Your instructions
Give back each line of the material that contains the word "underperforms".

_ _ _ _

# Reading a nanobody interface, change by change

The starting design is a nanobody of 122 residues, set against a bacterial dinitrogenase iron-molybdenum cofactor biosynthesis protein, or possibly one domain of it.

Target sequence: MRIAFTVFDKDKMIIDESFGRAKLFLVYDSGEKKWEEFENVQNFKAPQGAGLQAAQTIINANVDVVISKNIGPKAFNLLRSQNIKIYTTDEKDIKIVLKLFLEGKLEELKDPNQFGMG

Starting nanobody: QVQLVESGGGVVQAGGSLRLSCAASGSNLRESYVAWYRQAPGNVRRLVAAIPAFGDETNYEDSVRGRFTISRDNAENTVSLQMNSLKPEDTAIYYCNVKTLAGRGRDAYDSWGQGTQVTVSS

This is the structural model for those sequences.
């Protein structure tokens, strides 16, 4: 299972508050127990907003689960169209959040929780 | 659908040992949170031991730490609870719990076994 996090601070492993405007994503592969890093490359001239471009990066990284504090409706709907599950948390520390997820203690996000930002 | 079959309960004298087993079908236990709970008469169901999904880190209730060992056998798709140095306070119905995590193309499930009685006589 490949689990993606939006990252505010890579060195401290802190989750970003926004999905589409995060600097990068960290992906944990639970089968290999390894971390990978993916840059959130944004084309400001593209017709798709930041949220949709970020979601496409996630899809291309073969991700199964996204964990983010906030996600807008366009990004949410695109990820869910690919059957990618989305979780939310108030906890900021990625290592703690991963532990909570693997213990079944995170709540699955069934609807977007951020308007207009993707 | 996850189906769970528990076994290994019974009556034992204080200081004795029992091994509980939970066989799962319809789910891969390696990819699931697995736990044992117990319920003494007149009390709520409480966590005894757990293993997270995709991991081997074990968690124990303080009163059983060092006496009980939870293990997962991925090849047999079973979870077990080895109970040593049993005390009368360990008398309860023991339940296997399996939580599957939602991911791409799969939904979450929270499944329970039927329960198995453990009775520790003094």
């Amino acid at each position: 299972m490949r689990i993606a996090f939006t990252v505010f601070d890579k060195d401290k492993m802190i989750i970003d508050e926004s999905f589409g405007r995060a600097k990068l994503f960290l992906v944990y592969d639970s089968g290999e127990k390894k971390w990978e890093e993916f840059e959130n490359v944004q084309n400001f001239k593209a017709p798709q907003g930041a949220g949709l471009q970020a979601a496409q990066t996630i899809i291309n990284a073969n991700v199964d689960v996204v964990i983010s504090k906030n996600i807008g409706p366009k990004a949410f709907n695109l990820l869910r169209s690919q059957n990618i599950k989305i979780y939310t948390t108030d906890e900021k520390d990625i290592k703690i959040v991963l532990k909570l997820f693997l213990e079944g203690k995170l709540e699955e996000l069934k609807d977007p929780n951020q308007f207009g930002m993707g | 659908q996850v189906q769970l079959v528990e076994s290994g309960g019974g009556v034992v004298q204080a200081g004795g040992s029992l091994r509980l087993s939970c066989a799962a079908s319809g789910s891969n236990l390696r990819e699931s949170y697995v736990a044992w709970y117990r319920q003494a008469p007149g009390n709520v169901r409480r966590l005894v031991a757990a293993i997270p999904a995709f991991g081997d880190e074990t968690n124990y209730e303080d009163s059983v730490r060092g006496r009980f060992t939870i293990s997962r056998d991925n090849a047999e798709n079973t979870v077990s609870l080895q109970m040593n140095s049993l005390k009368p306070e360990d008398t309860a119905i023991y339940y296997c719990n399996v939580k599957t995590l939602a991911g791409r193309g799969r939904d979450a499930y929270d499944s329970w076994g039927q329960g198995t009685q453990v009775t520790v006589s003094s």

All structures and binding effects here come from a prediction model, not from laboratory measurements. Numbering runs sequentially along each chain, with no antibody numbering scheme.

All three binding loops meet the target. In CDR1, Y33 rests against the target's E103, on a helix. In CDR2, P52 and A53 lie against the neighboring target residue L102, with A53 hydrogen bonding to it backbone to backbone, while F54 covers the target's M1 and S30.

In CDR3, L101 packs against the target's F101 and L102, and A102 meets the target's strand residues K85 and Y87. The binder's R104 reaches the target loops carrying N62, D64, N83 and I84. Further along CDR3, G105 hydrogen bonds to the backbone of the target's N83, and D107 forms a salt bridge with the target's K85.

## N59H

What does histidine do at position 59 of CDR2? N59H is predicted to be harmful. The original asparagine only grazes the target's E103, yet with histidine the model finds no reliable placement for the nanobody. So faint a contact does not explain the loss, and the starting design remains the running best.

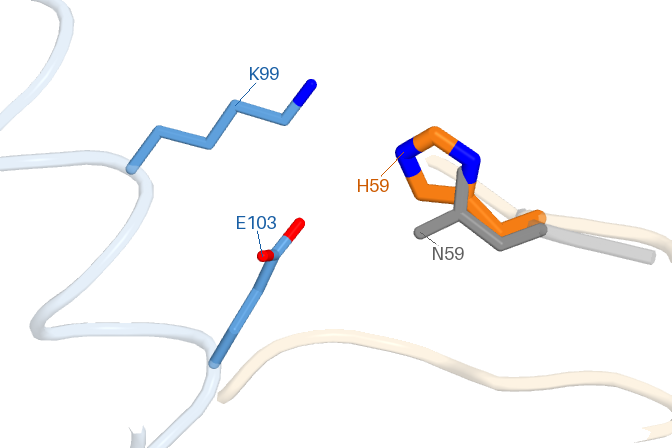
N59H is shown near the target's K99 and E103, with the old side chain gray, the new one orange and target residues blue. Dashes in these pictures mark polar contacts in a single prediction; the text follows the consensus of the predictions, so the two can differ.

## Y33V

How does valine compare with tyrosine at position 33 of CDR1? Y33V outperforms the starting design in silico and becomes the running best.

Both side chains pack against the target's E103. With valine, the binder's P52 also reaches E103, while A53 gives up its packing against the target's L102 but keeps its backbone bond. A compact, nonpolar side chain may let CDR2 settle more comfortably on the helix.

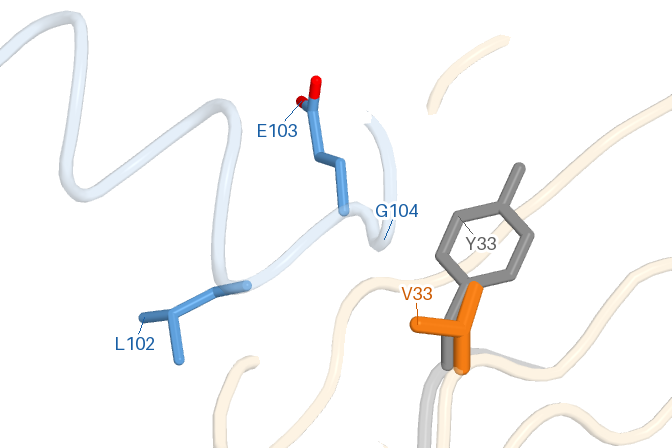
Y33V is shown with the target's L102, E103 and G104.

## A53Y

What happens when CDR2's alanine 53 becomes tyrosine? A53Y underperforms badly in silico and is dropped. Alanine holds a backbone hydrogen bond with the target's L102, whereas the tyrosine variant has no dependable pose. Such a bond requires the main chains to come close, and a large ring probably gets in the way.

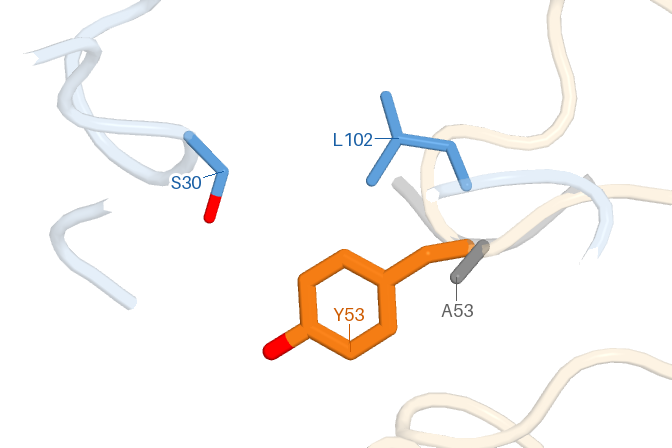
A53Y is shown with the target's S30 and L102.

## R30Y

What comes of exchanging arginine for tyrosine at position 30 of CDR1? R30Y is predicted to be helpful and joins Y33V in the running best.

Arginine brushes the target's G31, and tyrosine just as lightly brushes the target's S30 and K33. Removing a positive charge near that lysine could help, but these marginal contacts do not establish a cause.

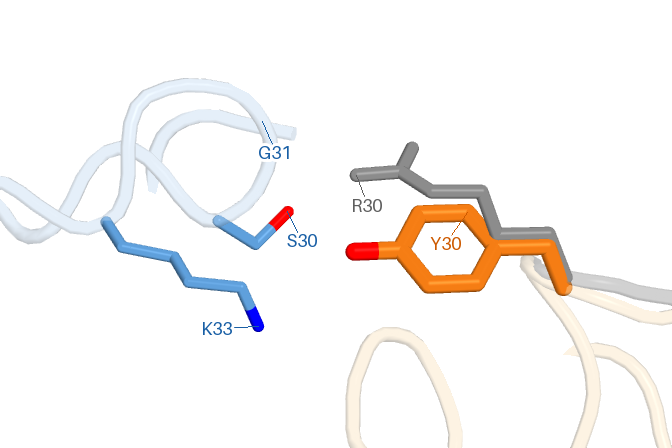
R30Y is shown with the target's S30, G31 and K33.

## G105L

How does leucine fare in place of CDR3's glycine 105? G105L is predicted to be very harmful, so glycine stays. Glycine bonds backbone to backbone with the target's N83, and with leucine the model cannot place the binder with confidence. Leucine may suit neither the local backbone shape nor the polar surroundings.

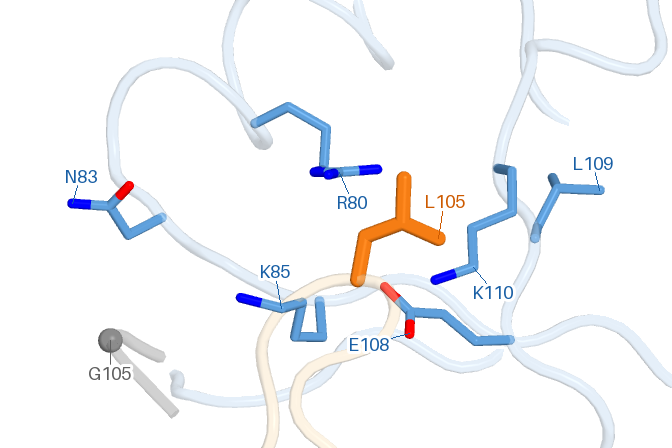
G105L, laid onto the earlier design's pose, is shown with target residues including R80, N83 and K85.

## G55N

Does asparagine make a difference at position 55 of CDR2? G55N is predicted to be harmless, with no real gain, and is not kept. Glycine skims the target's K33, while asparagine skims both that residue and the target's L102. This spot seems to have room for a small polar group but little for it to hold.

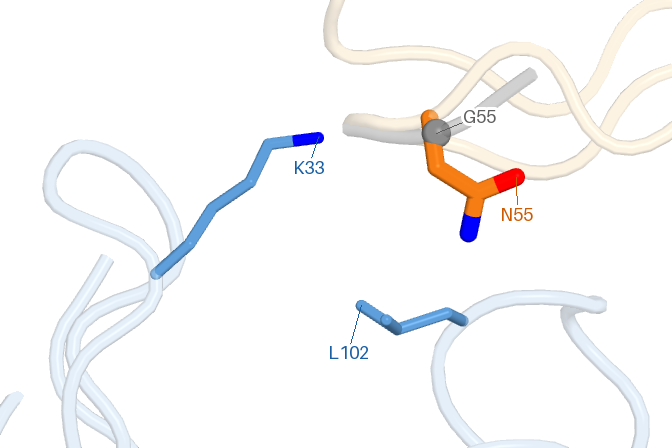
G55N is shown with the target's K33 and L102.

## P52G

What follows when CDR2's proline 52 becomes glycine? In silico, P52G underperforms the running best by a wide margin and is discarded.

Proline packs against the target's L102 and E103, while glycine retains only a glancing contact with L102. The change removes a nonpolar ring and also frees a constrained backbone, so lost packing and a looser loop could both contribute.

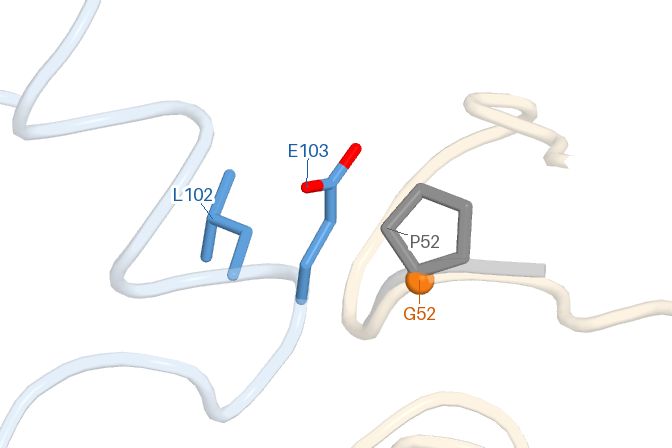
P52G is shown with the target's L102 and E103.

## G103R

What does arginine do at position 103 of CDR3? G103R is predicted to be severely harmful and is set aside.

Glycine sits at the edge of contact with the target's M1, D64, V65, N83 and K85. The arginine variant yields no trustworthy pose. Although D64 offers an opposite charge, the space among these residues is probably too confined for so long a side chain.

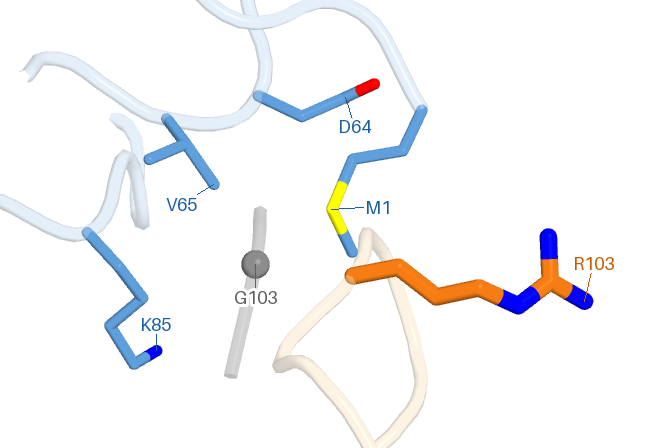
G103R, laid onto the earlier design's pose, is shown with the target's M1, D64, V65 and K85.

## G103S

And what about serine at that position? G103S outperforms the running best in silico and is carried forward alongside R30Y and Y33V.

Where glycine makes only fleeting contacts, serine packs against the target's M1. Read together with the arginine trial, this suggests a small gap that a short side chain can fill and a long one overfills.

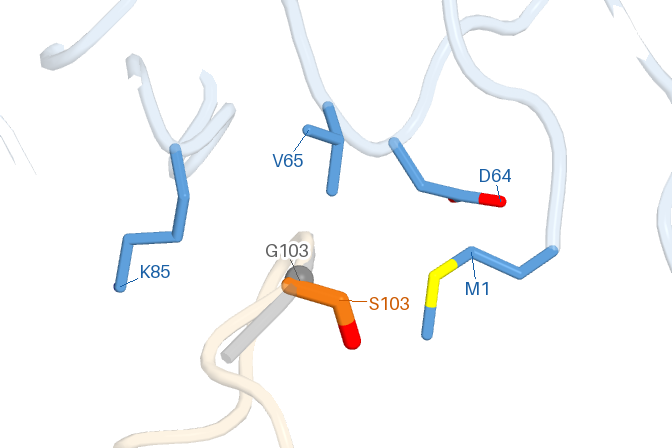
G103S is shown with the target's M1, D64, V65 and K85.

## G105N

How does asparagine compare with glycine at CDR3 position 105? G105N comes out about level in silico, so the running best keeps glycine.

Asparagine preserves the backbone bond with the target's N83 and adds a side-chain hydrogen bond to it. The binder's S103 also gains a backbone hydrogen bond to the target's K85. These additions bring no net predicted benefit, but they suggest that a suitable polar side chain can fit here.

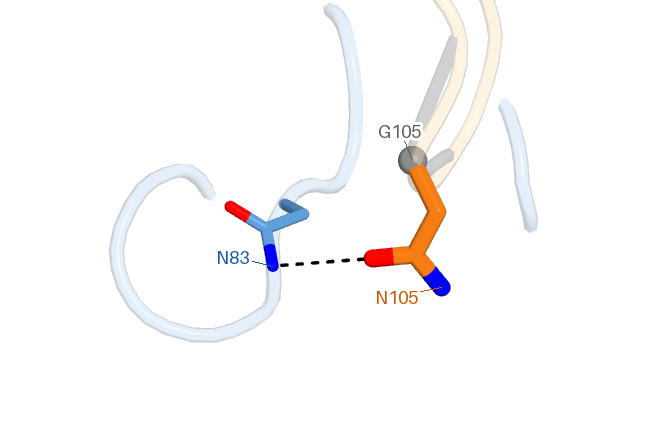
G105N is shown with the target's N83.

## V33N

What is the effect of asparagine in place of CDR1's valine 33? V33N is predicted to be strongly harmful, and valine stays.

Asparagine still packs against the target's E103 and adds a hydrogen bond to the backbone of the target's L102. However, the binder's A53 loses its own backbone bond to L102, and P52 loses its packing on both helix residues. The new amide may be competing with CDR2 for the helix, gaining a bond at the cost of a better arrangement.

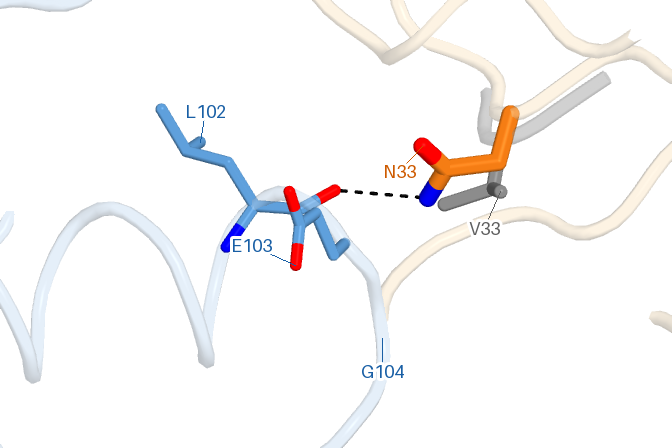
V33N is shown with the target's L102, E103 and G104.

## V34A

_ _ _ _

Output below
What happens when CDR2's alanine 53 becomes tyrosine? A53Y underperforms badly in silico and is dropped. Alanine holds a backbone hydrogen bond with the target's L102, whereas the tyrosine variant has no dependable pose. Such a bond requires the main chains to come close, and a large ring probably gets in the way.
What follows when CDR2's proline 52 becomes glycine? In silico, P52G underperforms the running best by a wide margin and is discarded.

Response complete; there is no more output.